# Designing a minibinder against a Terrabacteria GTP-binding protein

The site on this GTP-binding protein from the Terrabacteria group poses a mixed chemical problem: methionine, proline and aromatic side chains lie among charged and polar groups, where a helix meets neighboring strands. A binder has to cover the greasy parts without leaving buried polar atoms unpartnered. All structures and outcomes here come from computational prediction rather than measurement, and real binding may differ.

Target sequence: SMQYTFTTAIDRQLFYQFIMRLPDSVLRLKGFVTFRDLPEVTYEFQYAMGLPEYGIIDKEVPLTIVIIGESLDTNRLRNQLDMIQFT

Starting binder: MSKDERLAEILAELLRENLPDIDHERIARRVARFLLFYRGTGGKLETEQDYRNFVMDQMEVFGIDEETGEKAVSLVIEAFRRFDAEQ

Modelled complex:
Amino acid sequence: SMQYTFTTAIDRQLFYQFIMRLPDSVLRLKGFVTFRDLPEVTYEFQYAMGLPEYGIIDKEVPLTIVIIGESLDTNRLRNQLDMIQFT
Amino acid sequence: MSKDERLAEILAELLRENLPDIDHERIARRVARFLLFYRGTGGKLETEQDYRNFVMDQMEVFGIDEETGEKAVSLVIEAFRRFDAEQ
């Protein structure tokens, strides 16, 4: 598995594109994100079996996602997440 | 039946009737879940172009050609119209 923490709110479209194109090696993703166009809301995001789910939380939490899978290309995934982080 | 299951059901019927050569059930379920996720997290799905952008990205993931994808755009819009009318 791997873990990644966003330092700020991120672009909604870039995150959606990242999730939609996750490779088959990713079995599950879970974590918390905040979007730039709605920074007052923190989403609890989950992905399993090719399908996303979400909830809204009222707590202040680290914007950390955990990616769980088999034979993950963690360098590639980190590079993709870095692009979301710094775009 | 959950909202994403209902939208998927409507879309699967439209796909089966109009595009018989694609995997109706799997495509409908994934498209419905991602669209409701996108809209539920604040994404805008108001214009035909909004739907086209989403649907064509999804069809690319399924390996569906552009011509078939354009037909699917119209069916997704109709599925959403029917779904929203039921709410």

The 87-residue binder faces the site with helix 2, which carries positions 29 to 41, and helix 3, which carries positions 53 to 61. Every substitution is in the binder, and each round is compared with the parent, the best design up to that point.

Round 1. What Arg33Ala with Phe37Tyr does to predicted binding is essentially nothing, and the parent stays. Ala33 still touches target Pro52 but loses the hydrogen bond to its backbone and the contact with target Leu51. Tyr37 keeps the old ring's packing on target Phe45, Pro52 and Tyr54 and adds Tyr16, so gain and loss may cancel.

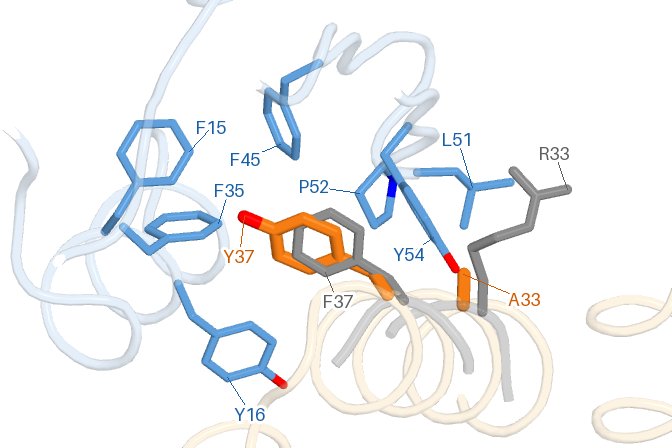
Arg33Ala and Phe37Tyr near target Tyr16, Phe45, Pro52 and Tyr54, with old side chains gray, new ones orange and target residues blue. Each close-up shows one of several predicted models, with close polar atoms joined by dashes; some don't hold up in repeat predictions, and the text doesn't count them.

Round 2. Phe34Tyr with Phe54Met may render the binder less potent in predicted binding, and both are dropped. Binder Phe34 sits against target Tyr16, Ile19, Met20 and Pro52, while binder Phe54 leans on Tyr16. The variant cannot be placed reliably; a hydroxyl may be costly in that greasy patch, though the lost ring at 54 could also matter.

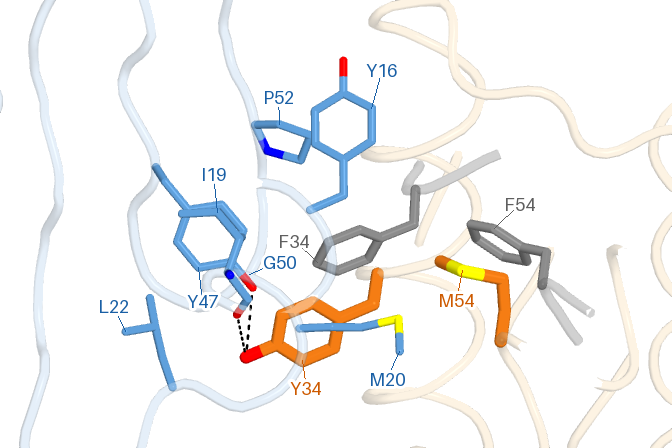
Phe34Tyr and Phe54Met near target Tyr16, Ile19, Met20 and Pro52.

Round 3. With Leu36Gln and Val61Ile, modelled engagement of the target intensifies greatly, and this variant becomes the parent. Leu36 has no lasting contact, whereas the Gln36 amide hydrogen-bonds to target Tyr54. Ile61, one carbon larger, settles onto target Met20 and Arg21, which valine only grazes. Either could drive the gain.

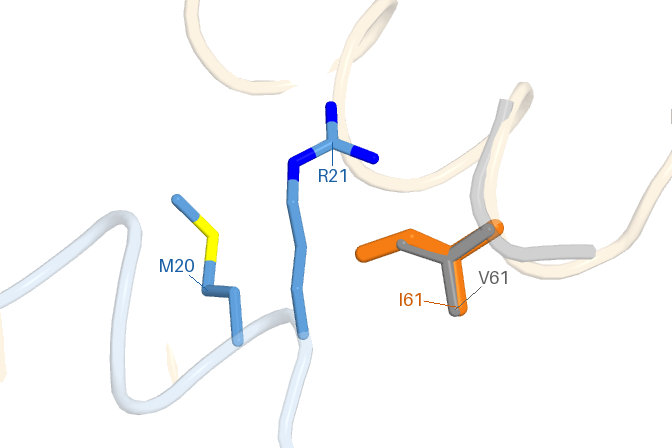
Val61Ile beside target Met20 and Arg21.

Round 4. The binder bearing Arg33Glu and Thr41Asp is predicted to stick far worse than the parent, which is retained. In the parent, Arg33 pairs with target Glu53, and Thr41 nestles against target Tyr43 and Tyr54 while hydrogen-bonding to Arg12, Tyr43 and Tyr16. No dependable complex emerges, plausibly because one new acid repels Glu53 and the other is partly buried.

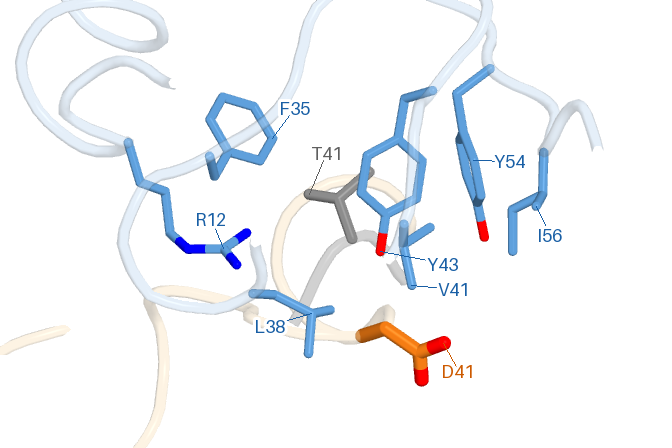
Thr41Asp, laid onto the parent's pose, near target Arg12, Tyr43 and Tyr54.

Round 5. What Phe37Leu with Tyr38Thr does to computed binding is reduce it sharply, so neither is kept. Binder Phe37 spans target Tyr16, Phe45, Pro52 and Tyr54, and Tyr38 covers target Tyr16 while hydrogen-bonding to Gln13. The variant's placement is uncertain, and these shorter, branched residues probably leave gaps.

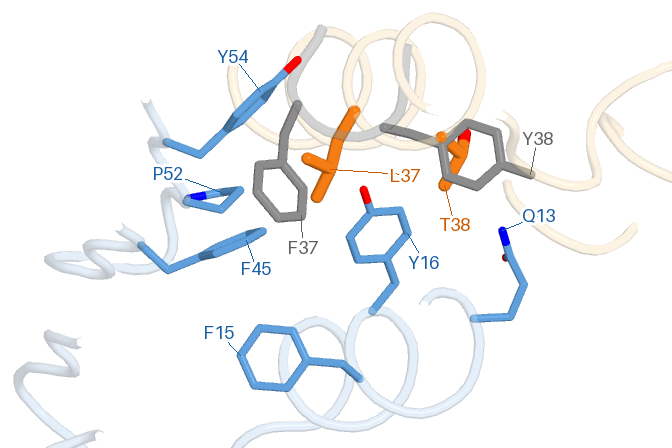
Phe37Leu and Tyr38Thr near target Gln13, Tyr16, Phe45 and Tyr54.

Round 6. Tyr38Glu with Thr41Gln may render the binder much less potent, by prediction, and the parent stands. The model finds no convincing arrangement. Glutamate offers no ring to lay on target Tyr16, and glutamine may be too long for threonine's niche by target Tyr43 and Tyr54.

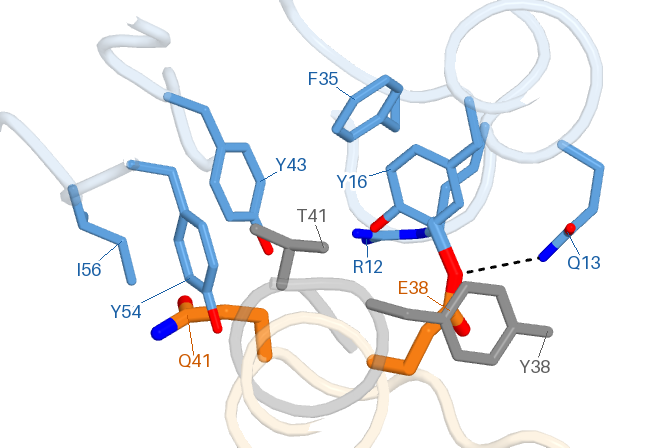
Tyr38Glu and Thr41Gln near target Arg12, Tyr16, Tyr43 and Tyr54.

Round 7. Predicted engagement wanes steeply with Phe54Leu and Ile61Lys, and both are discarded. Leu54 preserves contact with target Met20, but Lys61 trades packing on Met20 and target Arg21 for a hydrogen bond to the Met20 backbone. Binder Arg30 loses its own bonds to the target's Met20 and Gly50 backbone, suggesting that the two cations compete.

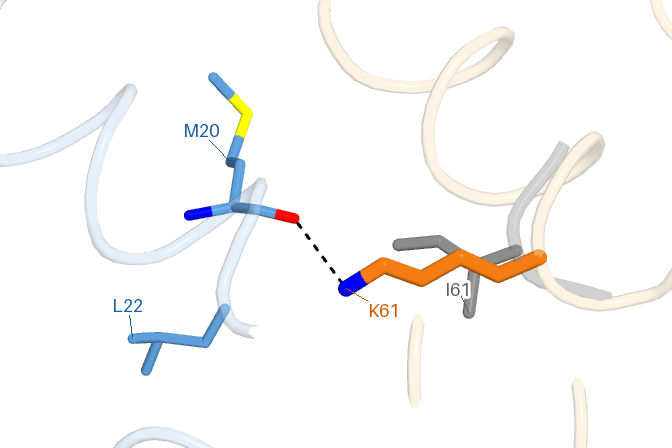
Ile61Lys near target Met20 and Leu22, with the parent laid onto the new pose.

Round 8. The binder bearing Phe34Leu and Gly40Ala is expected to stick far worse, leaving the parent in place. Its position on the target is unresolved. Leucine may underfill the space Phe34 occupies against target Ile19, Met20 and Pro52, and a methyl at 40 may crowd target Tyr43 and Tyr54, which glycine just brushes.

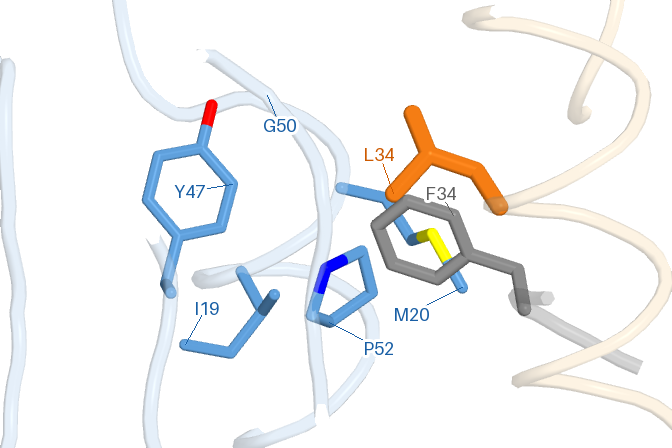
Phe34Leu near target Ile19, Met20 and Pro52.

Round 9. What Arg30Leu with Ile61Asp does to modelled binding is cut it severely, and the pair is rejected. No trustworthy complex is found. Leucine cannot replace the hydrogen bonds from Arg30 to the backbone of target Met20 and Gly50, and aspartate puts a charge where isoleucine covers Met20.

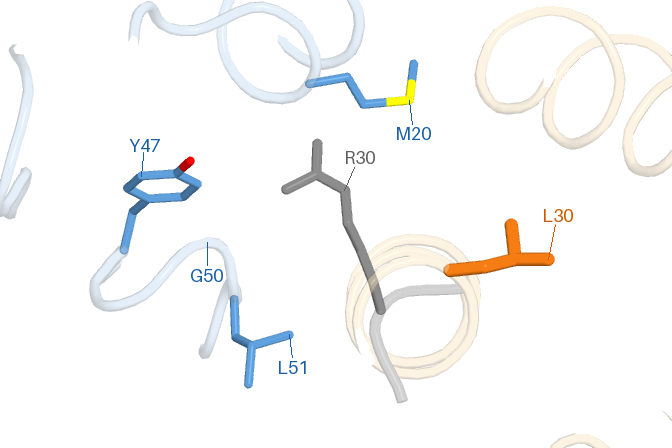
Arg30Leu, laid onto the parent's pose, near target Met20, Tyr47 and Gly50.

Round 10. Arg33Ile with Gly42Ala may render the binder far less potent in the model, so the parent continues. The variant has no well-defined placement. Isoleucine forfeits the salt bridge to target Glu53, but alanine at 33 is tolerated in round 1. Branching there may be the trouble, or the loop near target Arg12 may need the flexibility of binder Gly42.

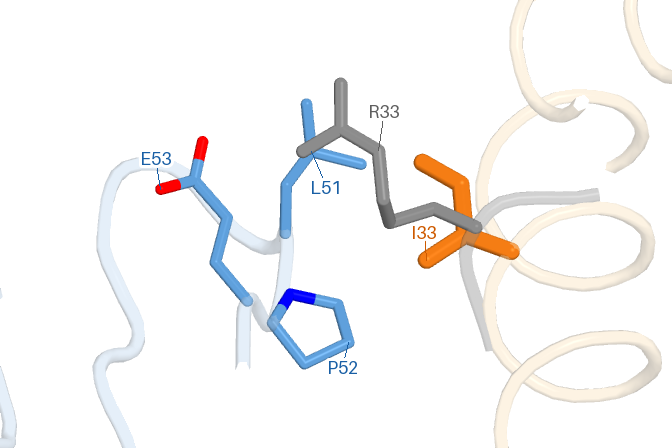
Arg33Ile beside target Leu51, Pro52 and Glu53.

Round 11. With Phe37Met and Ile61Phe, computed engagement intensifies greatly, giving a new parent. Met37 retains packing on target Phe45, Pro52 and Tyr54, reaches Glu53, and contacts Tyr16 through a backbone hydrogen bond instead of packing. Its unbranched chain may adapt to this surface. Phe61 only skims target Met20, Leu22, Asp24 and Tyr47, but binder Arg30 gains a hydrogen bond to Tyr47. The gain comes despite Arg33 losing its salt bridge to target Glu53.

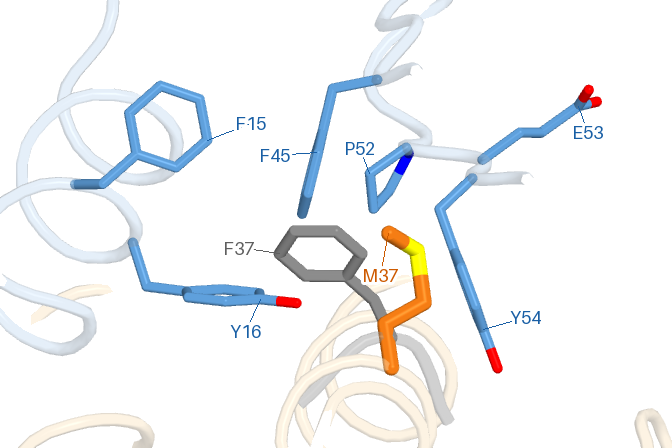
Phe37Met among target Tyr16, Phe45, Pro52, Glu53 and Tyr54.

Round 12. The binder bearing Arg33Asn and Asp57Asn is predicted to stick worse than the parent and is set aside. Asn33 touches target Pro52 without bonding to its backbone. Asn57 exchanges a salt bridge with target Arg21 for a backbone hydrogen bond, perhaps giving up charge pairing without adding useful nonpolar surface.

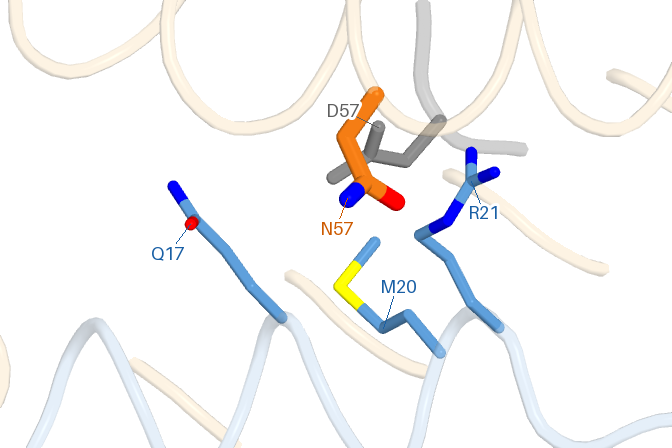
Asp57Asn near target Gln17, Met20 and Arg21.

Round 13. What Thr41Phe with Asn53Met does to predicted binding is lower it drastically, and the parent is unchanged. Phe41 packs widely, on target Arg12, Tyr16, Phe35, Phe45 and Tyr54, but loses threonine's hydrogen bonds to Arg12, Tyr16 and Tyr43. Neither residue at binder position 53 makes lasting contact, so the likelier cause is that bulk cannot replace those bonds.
━━━━
● WHAT TO WORK ON
Reproduce the data word for word without its images.

● ANSWER FOR THIS EXERCISE
# Designing a minibinder against a Terrabacteria GTP-binding protein

The site on this GTP-binding protein from the Terrabacteria group poses a mixed chemical problem: methionine, proline and aromatic side chains lie among charged and polar groups, where a helix meets neighboring strands. A binder has to cover the greasy parts without leaving buried polar atoms unpartnered. All structures and outcomes here come from computational prediction rather than measurement, and real binding may differ.

Target sequence: SMQYTFTTAIDRQLFYQFIMRLPDSVLRLKGFVTFRDLPEVTYEFQYAMGLPEYGIIDKEVPLTIVIIGESLDTNRLRNQLDMIQFT

Starting binder: MSKDERLAEILAELLRENLPDIDHERIARRVARFLLFYRGTGGKLETEQDYRNFVMDQMEVFGIDEETGEKAVSLVIEAFRRFDAEQ

Modelled complex:
Amino acid sequence: SMQYTFTTAIDRQLFYQFIMRLPDSVLRLKGFVTFRDLPEVTYEFQYAMGLPEYGIIDKEVPLTIVIIGESLDTNRLRNQLDMIQFT
Amino acid sequence: MSKDERLAEILAELLRENLPDIDHERIARRVARFLLFYRGTGGKLETEQDYRNFVMDQMEVFGIDEETGEKAVSLVIEAFRRFDAEQ
């Protein structure tokens, strides 16, 4: 598995594109994100079996996602997440 | 039946009737879940172009050609119209 923490709110479209194109090696993703166009809301995001789910939380939490899978290309995934982080 | 299951059901019927050569059930379920996720997290799905952008990205993931994808755009819009009318 791997873990990644966003330092700020991120672009909604870039995150959606990242999730939609996750490779088959990713079995599950879970974590918390905040979007730039709605920074007052923190989403609890989950992905399993090719399908996303979400909830809204009222707590202040680290914007950390955990990616769980088999034979993950963690360098590639980190590079993709870095692009979301710094775009 | 959950909202994403209902939208998927409507879309699967439209796909089966109009595009018989694609995997109706799997495509409908994934498209419905991602669209409701996108809209539920604040994404805008108001214009035909909004739907086209989403649907064509999804069809690319399924390996569906552009011509078939354009037909699917119209069916997704109709599925959403029917779904929203039921709410």

The 87-residue binder faces the site with helix 2, which carries positions 29 to 41, and helix 3, which carries positions 53 to 61. Every substitution is in the binder, and each round is compared with the parent, the best design up to that point.

Round 1. What Arg33Ala with Phe37Tyr does to predicted binding is essentially nothing, and the parent stays. Ala33 still touches target Pro52 but loses the hydrogen bond to its backbone and the contact with target Leu51. Tyr37 keeps the old ring's packing on target Phe45, Pro52 and Tyr54 and adds Tyr16, so gain and loss may cancel.

Arg33Ala and Phe37Tyr near target Tyr16, Phe45, Pro52 and Tyr54, with old side chains gray, new ones orange and target residues blue. Each close-up shows one of several predicted models, with close polar atoms joined by dashes; some don't hold up in repeat predictions, and the text doesn't count them.

Round 2. Phe34Tyr with Phe54Met may render the binder less potent in predicted binding, and both are dropped. Binder Phe34 sits against target Tyr16, Ile19, Met20 and Pro52, while binder Phe54 leans on Tyr16. The variant cannot be placed reliably; a hydroxyl may be costly in that greasy patch, though the lost ring at 54 could also matter.

Phe34Tyr and Phe54Met near target Tyr16, Ile19, Met20 and Pro52.

Round 3. With Leu36Gln and Val61Ile, modelled engagement of the target intensifies greatly, and this variant becomes the parent. Leu36 has no lasting contact, whereas the Gln36 amide hydrogen-bonds to target Tyr54. Ile61, one carbon larger, settles onto target Met20 and Arg21, which valine only grazes. Either could drive the gain.

Val61Ile beside target Met20 and Arg21.

Round 4. The binder bearing Arg33Glu and Thr41Asp is predicted to stick far worse than the parent, which is retained. In the parent, Arg33 pairs with target Glu53, and Thr41 nestles against target Tyr43 and Tyr54 while hydrogen-bonding to Arg12, Tyr43 and Tyr16. No dependable complex emerges, plausibly because one new acid repels Glu53 and the other is partly buried.

Thr41Asp, laid onto the parent's pose, near target Arg12, Tyr43 and Tyr54.

Round 5. What Phe37Leu with Tyr38Thr does to computed binding is reduce it sharply, so neither is kept. Binder Phe37 spans target Tyr16, Phe45, Pro52 and Tyr54, and Tyr38 covers target Tyr16 while hydrogen-bonding to Gln13. The variant's placement is uncertain, and these shorter, branched residues probably leave gaps.

Phe37Leu and Tyr38Thr near target Gln13, Tyr16, Phe45 and Tyr54.

Round 6. Tyr38Glu with Thr41Gln may render the binder much less potent, by prediction, and the parent stands. The model finds no convincing arrangement. Glutamate offers no ring to lay on target Tyr16, and glutamine may be too long for threonine's niche by target Tyr43 and Tyr54.

Tyr38Glu and Thr41Gln near target Arg12, Tyr16, Tyr43 and Tyr54.

Round 7. Predicted engagement wanes steeply with Phe54Leu and Ile61Lys, and both are discarded. Leu54 preserves contact with target Met20, but Lys61 trades packing on Met20 and target Arg21 for a hydrogen bond to the Met20 backbone. Binder Arg30 loses its own bonds to the target's Met20 and Gly50 backbone, suggesting that the two cations compete.

Ile61Lys near target Met20 and Leu22, with the parent laid onto the new pose.

Round 8. The binder bearing Phe34Leu and Gly40Ala is expected to stick far worse, leaving the parent in place. Its position on the target is unresolved. Leucine may underfill the space Phe34 occupies against target Ile19, Met20 and Pro52, and a methyl at 40 may crowd target Tyr43 and Tyr54, which glycine just brushes.

Phe34Leu near target Ile19, Met20 and Pro52.

Round 9. What Arg30Leu with Ile61Asp does to modelled binding is cut it severely, and the pair is rejected. No trustworthy complex is found. Leucine cannot replace the hydrogen bonds from Arg30 to the backbone of target Met20 and Gly50, and aspartate puts a charge where isoleucine covers Met20.

Arg30Leu, laid onto the parent's pose, near target Met20, Tyr47 and Gly50.

Round 10. Arg33Ile with Gly42Ala may render the binder far less potent in the model, so the parent continues. The variant has no well-defined placement. Isoleucine forfeits the salt bridge to target Glu53, but alanine at 33 is tolerated in round 1. Branching there may be the trouble, or the loop near target Arg12 may need the flexibility of binder Gly42.

Arg33Ile beside target Leu51, Pro52 and Glu53.

Round 11. With Phe37Met and Ile61Phe, computed engagement intensifies greatly, giving a new parent. Met37 retains packing on target Phe45, Pro52 and Tyr54, reaches Glu53, and contacts Tyr16 through a backbone hydrogen bond instead of packing. Its unbranched chain may adapt to this surface. Phe61 only skims target Met20, Leu22, Asp24 and Tyr47, but binder Arg30 gains a hydrogen bond to Tyr47. The gain comes despite Arg33 losing its salt bridge to target Glu53.

Phe37Met among target Tyr16, Phe45, Pro52, Glu53 and Tyr54.

Round 12. The binder bearing Arg33Asn and Asp57Asn is predicted to stick worse than the parent and is set aside. Asn33 touches target Pro52 without bonding to its backbone. Asn57 exchanges a salt bridge with target Arg21 for a backbone hydrogen bond, perhaps giving up charge pairing without adding useful nonpolar surface.

Asp57Asn near target Gln17, Met20 and Arg21.

Round 13. What Thr41Phe with Asn53Met does to predicted binding is lower it drastically, and the parent is unchanged. Phe41 packs widely, on target Arg12, Tyr16, Phe35, Phe45 and Tyr54, but loses threonine's hydrogen bonds to Arg12, Tyr16 and Tyr43. Neither residue at binder position 53 makes lasting contact, so the likelier cause is that bulk cannot replace those bonds.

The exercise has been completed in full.